La amnistía no cierra heridas: es apenas el punto cero de un país fracturado

La amnistía no es la llave mágica que nos quieren vender

El decreto de amnistía promete alivio, pero en realidad abre una etapa crítica y frágil: es el grado cero, el punto de partida de un proceso mucho más complejo que nadie quiere enfrentar.

Qué está pasando en realidad

La libertad recuperada tras años de aislamiento no viene con un manual de instrucciones. Para quienes salen, la calle es un territorio extraño y hostil. Para las familias, el reencuentro es sólo el inicio de un guion lleno de silencios y heridas no resueltas. Para los líderes políticos, esto no es un trofeo de gestión, sino la urgente necesidad de garantizar seguridad y dignidad para que el país no se fracture aún más.

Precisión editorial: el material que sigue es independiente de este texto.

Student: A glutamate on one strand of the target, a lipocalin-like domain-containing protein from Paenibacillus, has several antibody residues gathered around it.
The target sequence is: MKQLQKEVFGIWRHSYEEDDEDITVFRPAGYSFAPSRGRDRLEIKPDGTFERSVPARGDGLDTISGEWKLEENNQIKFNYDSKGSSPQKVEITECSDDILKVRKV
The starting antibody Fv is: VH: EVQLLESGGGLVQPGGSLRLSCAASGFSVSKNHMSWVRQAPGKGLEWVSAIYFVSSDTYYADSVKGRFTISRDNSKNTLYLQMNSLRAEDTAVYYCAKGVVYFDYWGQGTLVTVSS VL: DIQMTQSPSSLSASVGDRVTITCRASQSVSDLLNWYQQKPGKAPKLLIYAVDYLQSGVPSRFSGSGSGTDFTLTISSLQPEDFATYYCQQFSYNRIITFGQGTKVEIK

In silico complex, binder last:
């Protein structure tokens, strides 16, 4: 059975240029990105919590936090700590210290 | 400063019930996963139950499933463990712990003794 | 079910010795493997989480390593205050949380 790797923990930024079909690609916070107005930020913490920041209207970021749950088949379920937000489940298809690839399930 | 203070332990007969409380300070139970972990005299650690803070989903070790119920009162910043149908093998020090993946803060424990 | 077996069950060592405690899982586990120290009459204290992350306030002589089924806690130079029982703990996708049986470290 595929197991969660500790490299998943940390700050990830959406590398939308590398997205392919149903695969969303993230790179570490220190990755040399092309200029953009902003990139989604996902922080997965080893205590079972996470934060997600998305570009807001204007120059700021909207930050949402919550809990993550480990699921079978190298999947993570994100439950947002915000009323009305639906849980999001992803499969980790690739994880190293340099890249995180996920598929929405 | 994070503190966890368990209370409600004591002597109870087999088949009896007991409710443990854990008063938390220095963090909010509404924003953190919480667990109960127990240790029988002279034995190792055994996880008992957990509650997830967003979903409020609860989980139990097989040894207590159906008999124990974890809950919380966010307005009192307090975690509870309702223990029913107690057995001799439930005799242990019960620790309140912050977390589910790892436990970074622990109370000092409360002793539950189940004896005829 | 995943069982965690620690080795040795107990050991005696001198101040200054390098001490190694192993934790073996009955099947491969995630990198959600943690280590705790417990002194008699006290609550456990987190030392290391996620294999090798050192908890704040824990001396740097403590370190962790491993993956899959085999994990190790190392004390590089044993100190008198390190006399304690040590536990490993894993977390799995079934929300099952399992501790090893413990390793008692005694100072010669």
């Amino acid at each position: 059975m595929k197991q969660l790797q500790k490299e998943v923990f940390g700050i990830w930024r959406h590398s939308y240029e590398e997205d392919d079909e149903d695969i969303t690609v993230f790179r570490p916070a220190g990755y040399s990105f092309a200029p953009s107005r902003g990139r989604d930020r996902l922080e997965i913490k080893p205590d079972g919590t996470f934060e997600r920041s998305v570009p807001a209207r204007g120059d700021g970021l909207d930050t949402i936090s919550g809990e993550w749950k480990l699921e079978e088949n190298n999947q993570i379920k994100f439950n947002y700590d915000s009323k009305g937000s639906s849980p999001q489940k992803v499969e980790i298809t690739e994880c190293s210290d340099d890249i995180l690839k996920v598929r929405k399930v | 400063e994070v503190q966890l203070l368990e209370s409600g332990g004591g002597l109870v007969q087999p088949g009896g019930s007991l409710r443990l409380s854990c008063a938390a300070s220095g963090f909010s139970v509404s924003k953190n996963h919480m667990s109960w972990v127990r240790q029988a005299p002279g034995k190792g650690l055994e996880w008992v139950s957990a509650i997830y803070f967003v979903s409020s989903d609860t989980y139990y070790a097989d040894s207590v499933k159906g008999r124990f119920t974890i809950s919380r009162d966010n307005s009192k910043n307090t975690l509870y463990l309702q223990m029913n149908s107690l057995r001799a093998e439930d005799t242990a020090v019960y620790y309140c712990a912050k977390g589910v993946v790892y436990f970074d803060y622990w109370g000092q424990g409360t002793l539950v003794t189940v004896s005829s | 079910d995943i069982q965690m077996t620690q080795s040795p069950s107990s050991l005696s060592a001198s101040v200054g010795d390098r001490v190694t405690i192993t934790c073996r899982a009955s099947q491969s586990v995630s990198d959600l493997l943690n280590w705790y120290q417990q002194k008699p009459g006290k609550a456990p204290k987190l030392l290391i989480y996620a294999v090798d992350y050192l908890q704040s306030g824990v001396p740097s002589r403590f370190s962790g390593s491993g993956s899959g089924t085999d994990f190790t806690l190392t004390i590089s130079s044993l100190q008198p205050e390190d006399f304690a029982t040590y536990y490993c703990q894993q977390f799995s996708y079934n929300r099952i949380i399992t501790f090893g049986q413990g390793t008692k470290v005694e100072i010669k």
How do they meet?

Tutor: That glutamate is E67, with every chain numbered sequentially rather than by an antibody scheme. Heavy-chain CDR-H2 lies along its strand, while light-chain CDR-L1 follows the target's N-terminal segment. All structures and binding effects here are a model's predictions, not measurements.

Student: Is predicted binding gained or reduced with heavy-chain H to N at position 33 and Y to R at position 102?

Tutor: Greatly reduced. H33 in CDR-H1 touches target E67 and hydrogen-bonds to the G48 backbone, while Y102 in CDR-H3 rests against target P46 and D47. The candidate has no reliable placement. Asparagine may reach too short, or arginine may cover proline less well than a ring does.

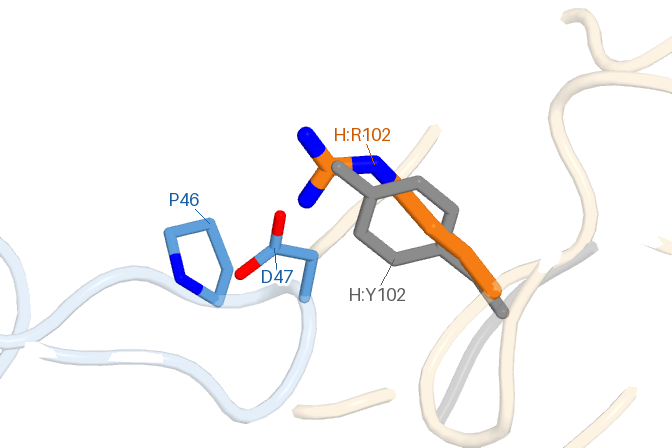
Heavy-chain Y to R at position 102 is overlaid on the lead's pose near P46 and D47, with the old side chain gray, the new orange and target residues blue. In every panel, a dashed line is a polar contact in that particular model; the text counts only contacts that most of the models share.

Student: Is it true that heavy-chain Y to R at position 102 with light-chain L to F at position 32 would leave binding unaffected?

Por qué esto cambia el panorama político y social

Que algunos celebren la amnistía como un triunfo es ignorar que el verdadero desafío está en construir una nueva estructura social y jurídica que soporte este nuevo estado. Sin esa infraestructura, el país vuelve a un vacío peligroso donde la inseguridad y la desconfianza pueden reinar otra vez.

¿Qué viene después?

  • Un país enfrentado a la necesidad real de reparar heridas profundas.
  • Líderes forzados a cambiar discursos vacíos por acciones concretas que protejan la integridad del proceso.
  • Familias y ciudadanos obligados a redefinir la convivencia desde la aceptación de una verdad difícil: nadie vuelve siendo el mismo.
  • Una sociedad que debe decidir si quiere cruzar el puente o quedarse atrapada en el dolor del pasado.

La amnistía, entonces, no es la solución final. Es el punto donde se dibuja la urgencia de un compromiso serio con la paz auténtica, sostenible y real. Negar esta complejidad es abrir la puerta a nuevas fracturas y más caos.